The World Health Organization recognizes the use of acupuncture for a variety of conditions, including:
• Digestive disorders (e.g., gastritis and hyperacidity, spastic colon, constipation, diarrhea)
• Respiratory disorders (e.g., sinusitis, sore throat, bronchitis, asthma, recurrent chest infections)
• Neurological and muscular disorders (e.g., headaches, facial tics, neck pain, frozen shoulder,
tennis elbow, lower back pain)
• Urinary, menstrual and reproductive problems
• Physical issues relating to tension, stress and emotional conditions
How Acupuncture Works
Channels of energy, called meridians, run throughout the body to irrigate and nourish the tissues. When these meridians are compromised due to illness or stress, acupuncture can stimulate the nervous system and cause the body to release endorphins and other chemicals. This increases blood flow and affects brain chemistry in a way that promotes healing.

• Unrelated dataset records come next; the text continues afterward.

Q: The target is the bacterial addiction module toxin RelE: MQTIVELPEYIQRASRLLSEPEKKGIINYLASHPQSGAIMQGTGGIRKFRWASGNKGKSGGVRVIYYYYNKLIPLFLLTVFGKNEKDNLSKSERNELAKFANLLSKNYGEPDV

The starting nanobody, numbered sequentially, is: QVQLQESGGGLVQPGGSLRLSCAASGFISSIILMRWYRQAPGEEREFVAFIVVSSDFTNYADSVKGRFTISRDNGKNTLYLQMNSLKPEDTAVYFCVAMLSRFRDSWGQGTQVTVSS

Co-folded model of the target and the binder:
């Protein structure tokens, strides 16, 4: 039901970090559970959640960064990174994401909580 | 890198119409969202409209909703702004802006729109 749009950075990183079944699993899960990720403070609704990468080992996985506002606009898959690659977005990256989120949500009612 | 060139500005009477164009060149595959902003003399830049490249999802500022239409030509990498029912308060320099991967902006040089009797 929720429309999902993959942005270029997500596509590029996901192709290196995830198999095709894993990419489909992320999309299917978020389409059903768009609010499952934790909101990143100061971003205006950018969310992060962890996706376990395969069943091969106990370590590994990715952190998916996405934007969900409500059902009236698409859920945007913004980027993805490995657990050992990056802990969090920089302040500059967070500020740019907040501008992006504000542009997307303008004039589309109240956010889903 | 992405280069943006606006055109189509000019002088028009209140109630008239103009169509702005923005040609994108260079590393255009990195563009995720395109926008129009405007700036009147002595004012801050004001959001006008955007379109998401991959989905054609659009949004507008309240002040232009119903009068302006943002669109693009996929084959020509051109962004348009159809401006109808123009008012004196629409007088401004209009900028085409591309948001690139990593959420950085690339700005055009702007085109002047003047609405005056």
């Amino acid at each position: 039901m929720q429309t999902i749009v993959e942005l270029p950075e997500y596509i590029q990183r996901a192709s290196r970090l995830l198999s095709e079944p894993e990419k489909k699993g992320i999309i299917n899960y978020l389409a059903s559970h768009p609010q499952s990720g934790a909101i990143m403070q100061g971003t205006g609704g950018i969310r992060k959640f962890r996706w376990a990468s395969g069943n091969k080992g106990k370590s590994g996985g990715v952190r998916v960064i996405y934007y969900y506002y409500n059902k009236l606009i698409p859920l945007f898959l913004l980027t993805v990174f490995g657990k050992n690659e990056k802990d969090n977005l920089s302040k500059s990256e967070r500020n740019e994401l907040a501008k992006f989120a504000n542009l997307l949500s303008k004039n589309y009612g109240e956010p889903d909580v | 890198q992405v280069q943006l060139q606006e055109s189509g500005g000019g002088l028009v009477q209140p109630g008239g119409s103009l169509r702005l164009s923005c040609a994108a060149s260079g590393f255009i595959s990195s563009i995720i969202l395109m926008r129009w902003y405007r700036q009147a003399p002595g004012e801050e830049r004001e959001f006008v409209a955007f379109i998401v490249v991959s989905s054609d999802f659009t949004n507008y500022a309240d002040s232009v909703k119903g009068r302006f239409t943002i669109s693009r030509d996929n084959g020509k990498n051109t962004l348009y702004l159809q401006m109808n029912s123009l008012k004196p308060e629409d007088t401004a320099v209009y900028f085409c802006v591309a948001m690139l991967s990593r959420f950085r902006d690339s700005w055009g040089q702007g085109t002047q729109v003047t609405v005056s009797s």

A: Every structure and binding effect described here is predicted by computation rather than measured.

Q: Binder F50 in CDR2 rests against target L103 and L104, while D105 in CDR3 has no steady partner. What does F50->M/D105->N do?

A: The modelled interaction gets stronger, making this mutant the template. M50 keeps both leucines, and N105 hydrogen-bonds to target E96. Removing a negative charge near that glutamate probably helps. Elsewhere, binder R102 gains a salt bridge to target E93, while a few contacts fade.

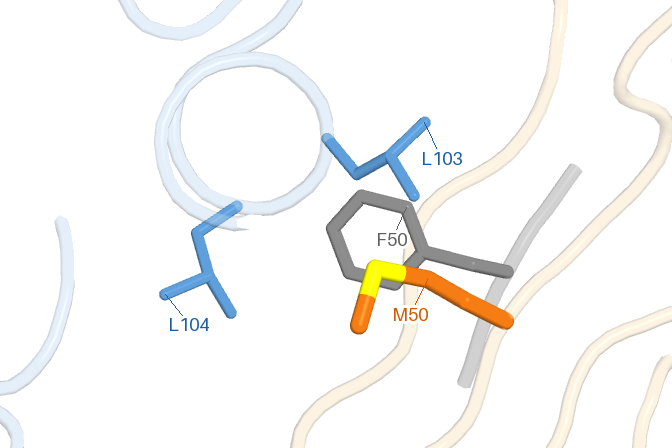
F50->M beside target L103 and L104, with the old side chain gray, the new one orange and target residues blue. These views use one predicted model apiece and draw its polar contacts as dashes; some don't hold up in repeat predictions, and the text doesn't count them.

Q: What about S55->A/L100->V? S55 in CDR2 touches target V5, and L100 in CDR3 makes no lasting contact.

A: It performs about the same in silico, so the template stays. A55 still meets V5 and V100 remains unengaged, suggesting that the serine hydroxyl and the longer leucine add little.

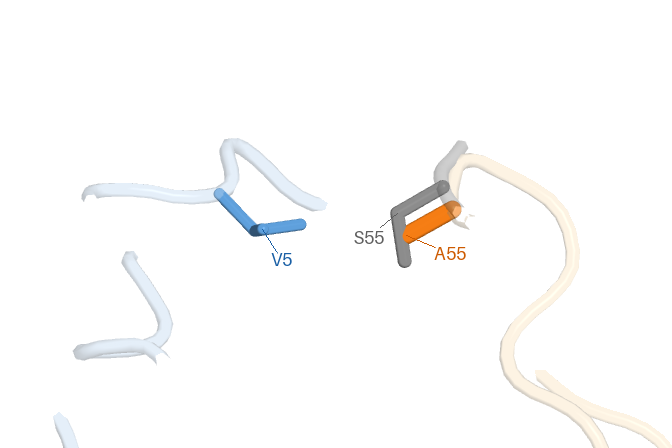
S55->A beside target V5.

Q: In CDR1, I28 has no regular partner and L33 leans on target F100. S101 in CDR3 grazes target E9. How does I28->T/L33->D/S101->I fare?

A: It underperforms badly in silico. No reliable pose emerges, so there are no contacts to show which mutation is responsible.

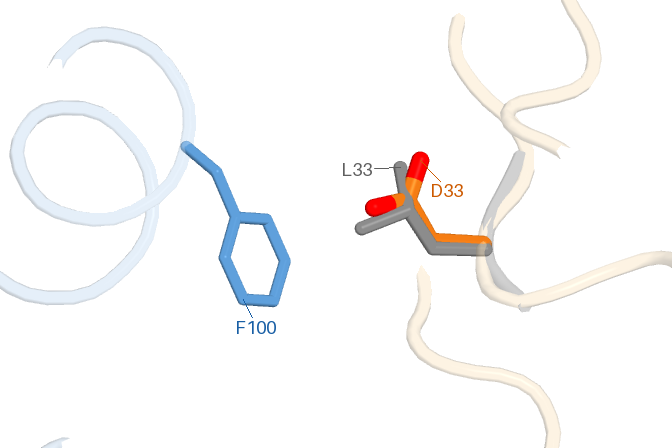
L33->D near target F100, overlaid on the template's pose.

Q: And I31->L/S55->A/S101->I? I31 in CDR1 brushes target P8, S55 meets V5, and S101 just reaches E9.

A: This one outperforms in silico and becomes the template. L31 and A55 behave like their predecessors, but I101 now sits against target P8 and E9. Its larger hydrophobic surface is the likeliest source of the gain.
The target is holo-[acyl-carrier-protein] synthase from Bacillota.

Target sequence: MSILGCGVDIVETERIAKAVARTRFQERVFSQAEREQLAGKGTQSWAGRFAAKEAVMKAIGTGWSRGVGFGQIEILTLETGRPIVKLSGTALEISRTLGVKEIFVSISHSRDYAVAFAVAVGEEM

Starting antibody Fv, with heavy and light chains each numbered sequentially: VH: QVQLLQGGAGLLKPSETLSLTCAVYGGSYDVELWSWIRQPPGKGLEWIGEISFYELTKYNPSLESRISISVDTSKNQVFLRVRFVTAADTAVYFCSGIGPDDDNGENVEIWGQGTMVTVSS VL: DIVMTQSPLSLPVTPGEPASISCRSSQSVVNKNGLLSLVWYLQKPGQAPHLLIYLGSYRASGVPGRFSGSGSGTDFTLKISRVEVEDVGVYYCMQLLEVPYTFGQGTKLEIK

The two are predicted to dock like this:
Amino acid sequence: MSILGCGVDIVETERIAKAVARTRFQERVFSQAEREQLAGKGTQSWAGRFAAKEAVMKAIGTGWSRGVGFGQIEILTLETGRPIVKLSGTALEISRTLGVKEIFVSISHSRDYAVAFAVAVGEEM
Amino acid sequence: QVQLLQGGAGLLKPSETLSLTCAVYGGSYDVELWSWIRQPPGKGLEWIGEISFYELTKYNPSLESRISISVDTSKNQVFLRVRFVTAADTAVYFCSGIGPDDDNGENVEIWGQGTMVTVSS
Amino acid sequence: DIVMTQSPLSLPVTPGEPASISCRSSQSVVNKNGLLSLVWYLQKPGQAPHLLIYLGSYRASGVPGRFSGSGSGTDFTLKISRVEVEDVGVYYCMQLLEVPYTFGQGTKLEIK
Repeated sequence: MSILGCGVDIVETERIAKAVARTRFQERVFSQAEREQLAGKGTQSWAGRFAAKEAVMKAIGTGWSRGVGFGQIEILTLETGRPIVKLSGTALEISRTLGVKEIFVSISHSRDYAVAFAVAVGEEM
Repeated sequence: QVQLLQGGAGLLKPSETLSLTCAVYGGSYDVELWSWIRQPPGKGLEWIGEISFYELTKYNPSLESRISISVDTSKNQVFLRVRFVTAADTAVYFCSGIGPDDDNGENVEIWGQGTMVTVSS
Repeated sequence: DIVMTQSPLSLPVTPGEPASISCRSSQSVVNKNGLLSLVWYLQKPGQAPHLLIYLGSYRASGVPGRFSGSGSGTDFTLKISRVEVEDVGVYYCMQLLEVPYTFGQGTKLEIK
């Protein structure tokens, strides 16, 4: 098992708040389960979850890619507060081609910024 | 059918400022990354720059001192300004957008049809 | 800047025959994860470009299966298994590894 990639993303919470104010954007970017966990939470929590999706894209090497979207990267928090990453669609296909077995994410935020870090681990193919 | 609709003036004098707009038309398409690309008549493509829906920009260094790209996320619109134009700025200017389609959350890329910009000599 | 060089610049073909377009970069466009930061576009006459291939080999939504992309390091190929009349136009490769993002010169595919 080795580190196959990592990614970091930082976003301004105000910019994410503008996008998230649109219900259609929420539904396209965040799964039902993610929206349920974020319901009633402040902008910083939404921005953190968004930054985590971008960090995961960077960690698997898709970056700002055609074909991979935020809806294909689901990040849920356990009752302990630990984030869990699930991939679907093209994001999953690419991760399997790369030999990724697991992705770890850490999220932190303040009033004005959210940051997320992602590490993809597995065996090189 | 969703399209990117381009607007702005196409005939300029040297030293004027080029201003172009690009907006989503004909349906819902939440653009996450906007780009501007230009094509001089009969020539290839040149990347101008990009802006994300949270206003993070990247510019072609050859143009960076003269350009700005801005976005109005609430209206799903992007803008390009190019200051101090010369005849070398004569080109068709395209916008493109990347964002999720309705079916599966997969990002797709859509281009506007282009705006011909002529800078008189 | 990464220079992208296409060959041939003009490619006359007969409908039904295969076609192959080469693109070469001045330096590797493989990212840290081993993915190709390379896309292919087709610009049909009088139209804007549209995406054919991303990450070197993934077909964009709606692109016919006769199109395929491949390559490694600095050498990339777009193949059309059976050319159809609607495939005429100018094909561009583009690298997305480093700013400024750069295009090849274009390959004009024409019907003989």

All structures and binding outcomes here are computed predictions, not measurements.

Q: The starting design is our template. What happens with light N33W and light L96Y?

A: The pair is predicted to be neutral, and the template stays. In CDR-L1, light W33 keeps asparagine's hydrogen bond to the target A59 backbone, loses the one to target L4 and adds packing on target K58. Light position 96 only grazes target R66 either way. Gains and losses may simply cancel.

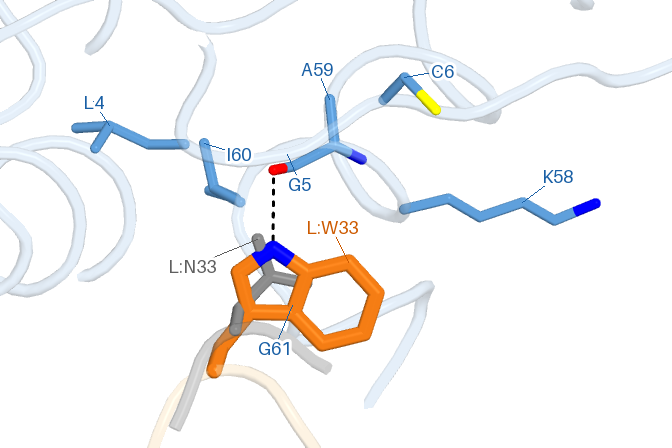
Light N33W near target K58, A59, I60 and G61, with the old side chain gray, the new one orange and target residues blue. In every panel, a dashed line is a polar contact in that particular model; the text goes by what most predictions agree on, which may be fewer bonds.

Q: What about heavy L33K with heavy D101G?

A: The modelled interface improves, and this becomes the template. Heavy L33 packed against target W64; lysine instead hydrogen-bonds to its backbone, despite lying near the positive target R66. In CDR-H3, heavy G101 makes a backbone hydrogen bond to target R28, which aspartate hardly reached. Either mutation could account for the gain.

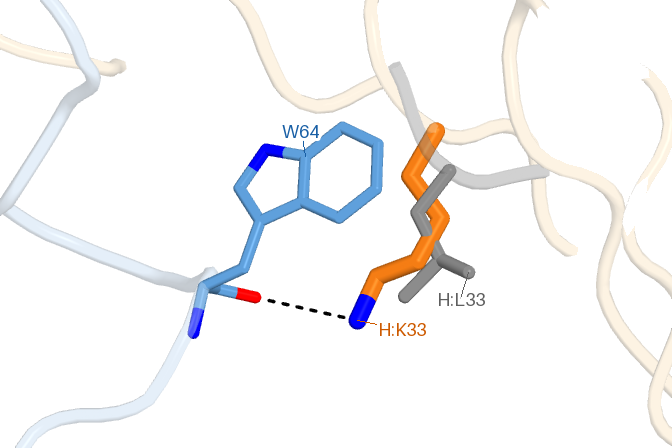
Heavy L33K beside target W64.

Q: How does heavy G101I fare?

Acupuncture needles are very thin and painless for most people. In some cases, electrical stimulation is added so the benefits of the treatment can penetrate deeper into the body.
The number of acupuncture treatments needed is different for each person, depending upon the condition. For acute issues, just a few sessions may be necessary. However, chronic conditions may require more frequent treatments, often followed by periodic maintenance sessions.
Possible Side Effects
A deep sense of relaxation or even mild disorientation following acupuncture is common. On occasion, symptoms can worsen for a few days. And on rare occasions, some people experience changes in appetite, sleep, emotions or bowel/urination patterns. This typically means treatment is starting to work. Should symptoms last more than a few days or worsen, contact your physician immediately.
Preparing for Acupuncture
Continue taking prescription medications from your doctor. It is important to discuss any substance abuse
issues with the physician conducting the acupuncture treatment as that seriously interferes with its effectiveness. Avoid large meals before and after acupuncture. Also avoid sexual activity and alcohol consumption within 6 hours before and after treatment. And plan on resting as much as possible following acupuncture.
Some health insurance plans cover medical acupuncture. Check with your individual carrier to verify coverage.